On a recent Saturday morning, I found myself at the Edison Museum in Menlo Park, NJ. When you’re married to a man who holds degrees in both architecture and engineering, you often wind up at such places on those Saturdays when you can’t escape to an RWA chapter meeting. Unfortunately, we arrived at the extremely small, extremely cramped building at exactly the same time as a group of hyperactive cub scouts. (Note to all scout leaders reading this: When DO NOT TOUCH fails, handcuffs are a viable solution.) Fortunately, the cubs soon departed, leaving both the museum and the curator shaken but still standing.

You may be wondering what this has to do with writing. Several years ago I read a mainstream quasi-romance with a subplot concerning Nikola Tesla. I have always been fascinated by books that incorporate historical figures and events into fiction.
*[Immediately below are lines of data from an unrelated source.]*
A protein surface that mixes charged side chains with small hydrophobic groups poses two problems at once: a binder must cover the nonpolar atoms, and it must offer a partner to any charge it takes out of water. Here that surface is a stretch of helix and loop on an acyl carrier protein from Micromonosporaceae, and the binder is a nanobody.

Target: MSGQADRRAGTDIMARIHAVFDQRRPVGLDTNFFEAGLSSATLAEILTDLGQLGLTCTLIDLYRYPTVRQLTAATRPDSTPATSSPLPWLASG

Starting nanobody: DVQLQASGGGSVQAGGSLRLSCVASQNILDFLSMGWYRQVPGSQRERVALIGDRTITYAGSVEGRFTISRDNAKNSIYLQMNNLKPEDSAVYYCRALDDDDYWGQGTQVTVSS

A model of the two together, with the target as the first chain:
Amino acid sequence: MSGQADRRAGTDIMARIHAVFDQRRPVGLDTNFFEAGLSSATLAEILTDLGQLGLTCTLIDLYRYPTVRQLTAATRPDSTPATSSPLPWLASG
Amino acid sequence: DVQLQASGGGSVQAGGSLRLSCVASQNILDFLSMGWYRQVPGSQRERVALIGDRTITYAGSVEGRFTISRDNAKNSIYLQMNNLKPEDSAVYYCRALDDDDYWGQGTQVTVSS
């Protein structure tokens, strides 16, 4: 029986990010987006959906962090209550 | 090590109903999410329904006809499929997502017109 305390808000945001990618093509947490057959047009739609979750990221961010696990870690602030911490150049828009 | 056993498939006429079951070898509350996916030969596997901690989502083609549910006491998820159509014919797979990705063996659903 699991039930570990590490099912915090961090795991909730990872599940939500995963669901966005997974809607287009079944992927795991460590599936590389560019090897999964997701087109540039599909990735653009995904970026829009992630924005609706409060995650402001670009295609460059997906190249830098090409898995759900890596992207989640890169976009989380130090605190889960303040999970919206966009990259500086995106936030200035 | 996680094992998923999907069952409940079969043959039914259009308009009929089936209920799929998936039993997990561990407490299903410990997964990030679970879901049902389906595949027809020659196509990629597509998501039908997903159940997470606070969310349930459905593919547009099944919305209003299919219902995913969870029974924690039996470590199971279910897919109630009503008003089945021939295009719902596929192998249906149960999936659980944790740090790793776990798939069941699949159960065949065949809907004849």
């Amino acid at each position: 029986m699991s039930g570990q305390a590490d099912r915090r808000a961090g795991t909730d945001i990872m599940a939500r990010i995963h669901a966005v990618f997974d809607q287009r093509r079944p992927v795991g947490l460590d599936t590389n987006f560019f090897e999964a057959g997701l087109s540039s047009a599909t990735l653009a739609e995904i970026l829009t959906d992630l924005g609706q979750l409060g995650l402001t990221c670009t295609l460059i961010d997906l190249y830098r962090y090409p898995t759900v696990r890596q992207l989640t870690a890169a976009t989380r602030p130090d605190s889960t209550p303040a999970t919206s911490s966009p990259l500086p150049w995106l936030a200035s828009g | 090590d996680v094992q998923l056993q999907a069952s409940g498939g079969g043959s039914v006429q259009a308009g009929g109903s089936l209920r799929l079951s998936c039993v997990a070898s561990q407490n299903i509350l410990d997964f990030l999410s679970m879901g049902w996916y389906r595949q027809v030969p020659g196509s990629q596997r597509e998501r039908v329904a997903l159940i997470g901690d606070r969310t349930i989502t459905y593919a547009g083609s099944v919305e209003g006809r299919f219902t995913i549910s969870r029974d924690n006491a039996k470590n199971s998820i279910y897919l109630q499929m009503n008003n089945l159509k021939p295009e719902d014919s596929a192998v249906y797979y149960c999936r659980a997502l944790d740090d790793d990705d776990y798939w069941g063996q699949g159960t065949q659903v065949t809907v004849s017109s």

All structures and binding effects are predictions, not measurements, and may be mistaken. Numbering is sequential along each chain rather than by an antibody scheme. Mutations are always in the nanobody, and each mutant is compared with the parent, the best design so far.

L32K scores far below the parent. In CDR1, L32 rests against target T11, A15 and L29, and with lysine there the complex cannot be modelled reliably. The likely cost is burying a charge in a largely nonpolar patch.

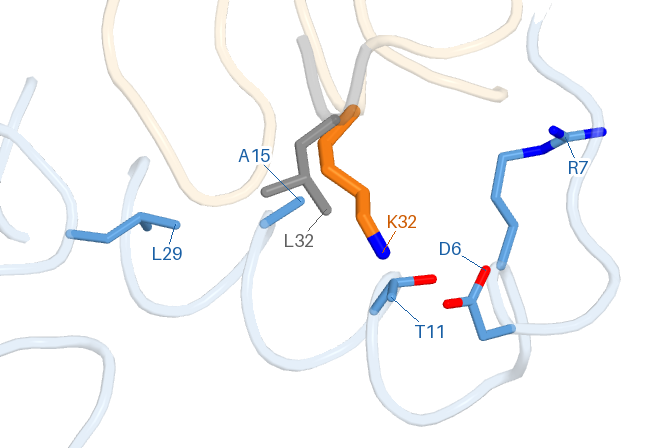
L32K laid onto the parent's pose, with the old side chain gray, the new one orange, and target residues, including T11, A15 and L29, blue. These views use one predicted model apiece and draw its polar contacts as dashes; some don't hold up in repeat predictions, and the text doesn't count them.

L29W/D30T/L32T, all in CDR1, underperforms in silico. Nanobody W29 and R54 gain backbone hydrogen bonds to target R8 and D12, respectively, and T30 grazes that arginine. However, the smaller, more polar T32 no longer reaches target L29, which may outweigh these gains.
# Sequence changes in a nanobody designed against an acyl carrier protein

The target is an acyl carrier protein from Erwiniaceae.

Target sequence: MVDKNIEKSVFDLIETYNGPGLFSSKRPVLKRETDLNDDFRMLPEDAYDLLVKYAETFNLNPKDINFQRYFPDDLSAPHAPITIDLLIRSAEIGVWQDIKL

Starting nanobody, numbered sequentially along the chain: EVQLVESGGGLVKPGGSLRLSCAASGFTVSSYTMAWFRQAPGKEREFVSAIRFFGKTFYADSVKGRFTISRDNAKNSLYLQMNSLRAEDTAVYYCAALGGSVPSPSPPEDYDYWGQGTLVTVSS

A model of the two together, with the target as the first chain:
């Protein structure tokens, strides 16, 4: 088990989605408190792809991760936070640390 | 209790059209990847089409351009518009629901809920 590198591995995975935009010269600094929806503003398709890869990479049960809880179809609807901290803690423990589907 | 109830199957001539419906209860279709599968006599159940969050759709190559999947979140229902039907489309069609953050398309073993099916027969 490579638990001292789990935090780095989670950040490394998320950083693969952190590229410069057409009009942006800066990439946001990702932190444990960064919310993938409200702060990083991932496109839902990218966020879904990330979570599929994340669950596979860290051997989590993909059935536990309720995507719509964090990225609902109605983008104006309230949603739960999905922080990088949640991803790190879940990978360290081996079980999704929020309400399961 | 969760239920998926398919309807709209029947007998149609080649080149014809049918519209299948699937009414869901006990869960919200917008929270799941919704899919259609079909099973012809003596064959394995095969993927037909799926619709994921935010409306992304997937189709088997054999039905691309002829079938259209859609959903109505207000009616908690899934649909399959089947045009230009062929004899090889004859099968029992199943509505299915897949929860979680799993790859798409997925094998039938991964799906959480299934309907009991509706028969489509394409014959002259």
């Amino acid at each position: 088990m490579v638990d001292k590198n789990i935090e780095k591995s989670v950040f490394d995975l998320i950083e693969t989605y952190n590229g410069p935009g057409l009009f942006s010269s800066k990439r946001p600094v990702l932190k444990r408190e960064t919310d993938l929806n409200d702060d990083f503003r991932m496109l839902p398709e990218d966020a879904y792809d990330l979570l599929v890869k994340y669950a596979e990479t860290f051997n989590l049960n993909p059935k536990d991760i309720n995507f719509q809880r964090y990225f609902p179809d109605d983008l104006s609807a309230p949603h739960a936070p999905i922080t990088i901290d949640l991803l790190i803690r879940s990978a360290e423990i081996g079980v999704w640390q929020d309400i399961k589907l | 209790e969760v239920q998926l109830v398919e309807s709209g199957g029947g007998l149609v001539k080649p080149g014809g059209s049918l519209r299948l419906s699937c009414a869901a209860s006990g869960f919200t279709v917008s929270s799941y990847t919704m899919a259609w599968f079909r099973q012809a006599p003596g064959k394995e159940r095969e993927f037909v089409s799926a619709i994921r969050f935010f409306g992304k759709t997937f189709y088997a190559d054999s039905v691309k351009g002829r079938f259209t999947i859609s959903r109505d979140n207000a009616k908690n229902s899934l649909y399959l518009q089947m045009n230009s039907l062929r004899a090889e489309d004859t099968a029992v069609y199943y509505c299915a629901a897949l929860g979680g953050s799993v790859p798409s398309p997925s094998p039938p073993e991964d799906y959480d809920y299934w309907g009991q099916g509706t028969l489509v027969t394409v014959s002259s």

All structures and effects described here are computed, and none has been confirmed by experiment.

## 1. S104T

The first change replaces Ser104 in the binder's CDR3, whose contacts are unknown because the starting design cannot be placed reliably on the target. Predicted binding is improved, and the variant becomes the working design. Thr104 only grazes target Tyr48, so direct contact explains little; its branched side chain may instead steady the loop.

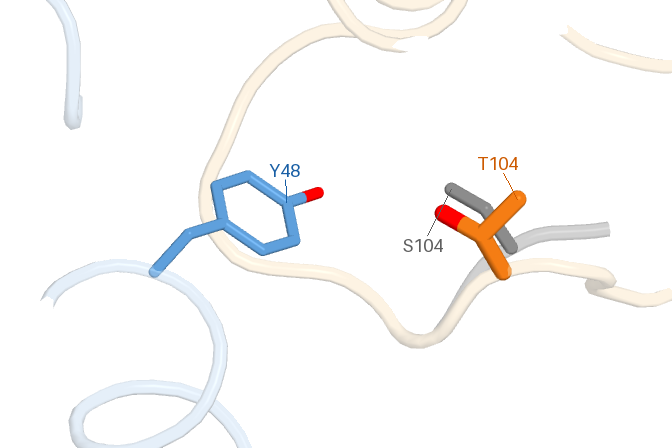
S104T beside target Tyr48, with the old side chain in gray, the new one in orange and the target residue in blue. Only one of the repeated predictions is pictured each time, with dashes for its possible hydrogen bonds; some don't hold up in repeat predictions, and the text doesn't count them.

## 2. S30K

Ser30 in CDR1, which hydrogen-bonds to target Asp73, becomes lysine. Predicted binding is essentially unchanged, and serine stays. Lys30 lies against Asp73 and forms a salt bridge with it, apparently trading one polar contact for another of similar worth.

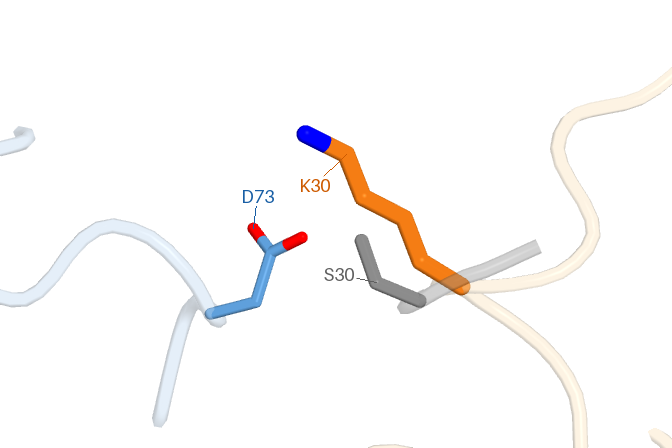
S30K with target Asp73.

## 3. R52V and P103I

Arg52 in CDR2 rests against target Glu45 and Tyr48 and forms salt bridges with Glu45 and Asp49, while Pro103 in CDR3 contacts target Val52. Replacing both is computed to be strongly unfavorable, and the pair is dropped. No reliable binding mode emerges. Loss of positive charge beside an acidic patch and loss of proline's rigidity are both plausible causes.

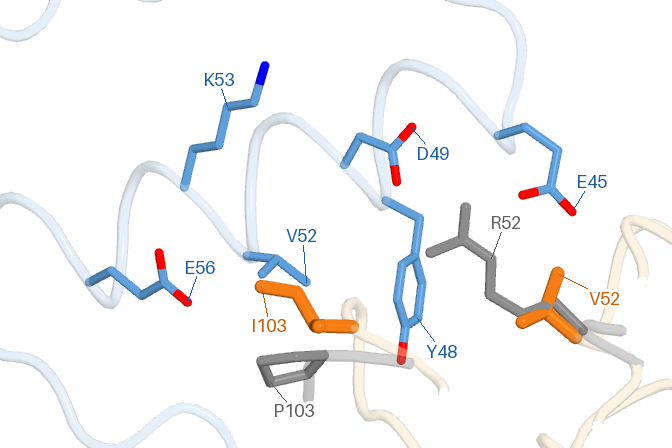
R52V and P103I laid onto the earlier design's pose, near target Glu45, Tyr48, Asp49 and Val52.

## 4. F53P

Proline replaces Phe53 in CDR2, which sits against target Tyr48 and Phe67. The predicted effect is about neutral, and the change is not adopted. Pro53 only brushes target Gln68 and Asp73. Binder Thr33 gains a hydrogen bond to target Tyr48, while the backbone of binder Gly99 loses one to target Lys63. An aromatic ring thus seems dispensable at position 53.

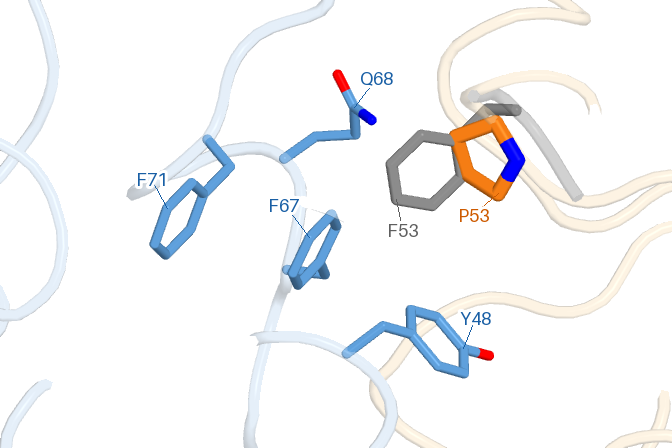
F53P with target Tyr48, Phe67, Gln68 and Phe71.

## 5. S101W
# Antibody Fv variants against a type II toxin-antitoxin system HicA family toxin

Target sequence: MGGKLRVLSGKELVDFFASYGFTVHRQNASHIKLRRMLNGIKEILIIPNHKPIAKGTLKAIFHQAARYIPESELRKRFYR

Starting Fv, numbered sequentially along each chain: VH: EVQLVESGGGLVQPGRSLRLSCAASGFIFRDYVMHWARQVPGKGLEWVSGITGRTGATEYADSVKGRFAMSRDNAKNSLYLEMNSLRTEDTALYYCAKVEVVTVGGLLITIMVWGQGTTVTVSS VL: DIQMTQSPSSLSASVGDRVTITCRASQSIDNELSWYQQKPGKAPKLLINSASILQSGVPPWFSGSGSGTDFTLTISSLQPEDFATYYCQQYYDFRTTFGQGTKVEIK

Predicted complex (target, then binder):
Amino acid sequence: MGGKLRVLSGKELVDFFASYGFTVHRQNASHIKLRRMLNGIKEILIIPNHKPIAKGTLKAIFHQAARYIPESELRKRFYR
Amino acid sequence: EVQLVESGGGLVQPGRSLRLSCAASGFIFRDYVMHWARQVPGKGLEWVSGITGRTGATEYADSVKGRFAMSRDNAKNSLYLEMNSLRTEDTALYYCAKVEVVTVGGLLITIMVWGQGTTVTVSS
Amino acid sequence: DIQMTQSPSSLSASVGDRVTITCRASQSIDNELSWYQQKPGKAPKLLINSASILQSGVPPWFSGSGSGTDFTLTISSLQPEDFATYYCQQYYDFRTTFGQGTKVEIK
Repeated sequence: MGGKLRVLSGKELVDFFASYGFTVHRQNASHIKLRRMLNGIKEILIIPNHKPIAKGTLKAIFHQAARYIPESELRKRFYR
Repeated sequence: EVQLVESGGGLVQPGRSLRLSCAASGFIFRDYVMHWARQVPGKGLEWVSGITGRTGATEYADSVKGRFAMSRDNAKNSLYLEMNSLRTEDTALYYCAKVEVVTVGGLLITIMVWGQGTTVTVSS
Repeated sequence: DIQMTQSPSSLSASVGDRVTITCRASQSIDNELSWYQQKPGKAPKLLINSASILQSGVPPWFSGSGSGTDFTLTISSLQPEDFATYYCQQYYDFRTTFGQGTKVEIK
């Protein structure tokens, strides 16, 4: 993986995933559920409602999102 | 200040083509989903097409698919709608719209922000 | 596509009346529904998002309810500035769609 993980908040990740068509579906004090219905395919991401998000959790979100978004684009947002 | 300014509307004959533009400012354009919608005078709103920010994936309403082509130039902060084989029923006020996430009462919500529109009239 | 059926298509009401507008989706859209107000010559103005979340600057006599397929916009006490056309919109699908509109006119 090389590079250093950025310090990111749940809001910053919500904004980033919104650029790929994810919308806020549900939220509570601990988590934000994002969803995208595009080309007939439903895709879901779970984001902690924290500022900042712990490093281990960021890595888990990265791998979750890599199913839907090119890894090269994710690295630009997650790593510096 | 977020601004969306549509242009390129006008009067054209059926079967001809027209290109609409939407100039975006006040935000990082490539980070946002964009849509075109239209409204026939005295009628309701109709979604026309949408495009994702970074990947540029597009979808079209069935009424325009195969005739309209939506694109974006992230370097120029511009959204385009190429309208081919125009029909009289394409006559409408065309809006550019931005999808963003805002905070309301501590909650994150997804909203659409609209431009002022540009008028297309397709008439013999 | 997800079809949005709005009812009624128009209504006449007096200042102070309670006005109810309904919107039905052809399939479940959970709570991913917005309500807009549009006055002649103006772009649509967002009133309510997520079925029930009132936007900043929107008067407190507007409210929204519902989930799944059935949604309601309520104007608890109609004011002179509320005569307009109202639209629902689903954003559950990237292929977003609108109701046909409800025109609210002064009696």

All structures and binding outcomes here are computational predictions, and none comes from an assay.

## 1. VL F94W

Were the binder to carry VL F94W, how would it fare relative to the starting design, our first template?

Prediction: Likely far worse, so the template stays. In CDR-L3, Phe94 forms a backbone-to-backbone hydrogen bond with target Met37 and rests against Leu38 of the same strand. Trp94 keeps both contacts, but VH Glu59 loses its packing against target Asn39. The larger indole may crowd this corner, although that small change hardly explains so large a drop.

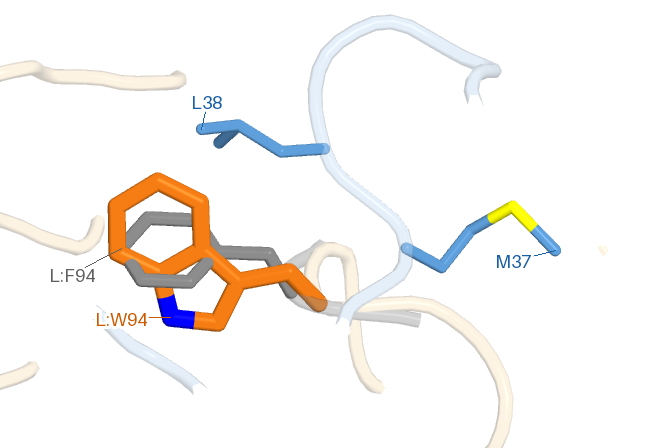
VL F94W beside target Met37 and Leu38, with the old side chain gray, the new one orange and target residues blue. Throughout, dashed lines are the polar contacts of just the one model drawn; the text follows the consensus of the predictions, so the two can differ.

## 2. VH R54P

Sometimes the author takes tremendous liberties; other times he or she has unearthed little-known facts and woven an intriguing plot around them. Knowing that Tesla and Edison shared a history, I asked the curator to corroborate some of the information in the book.

Curators love to share their knowledge, and after twenty excruciating minutes with the cub scouts from hell, this curator was ready for some intellectual discourse. One thing led to another until at one point he asked, “Did you know that Thomas Edison invented the word “hello”?

Say what?

Around 1877, Edison was working with Alexander Graham Bell to perfect the telephone. When the phone rang, Bell would answer by saying, “Hoi, hoi!” For some reason this bugged the heck out of Thomas Alva, who had the reputation of being a foul-mouthed prankster. So Edison began answering the phone with hell-o, a made-up word that he knew would shock Victorian sensibilities. Amazingly, the word caught on even though some dictionaries during the early years of its use defined it as a vulgar greeting.

I was so fascinated by this story, that I did a bit of research when I returned home. Shakespeare used aloo in King Lear and hollo in Titus Andronicus. Halloo, dating back to about 1700, was a cry used to urge on hunting dogs and is likely the basis of hallo, a cry of surprise dating to 1840. However the first recorded use of hello was in 1883. Since Edison takes credit for much he didn’t actually invent (he merely perfected the light bulb and bought motion picture technology), it’s not surprising, given his personality, that he would take something Old World, “Edisonfy” it, and have himself a good laugh over its acceptance by the general populace.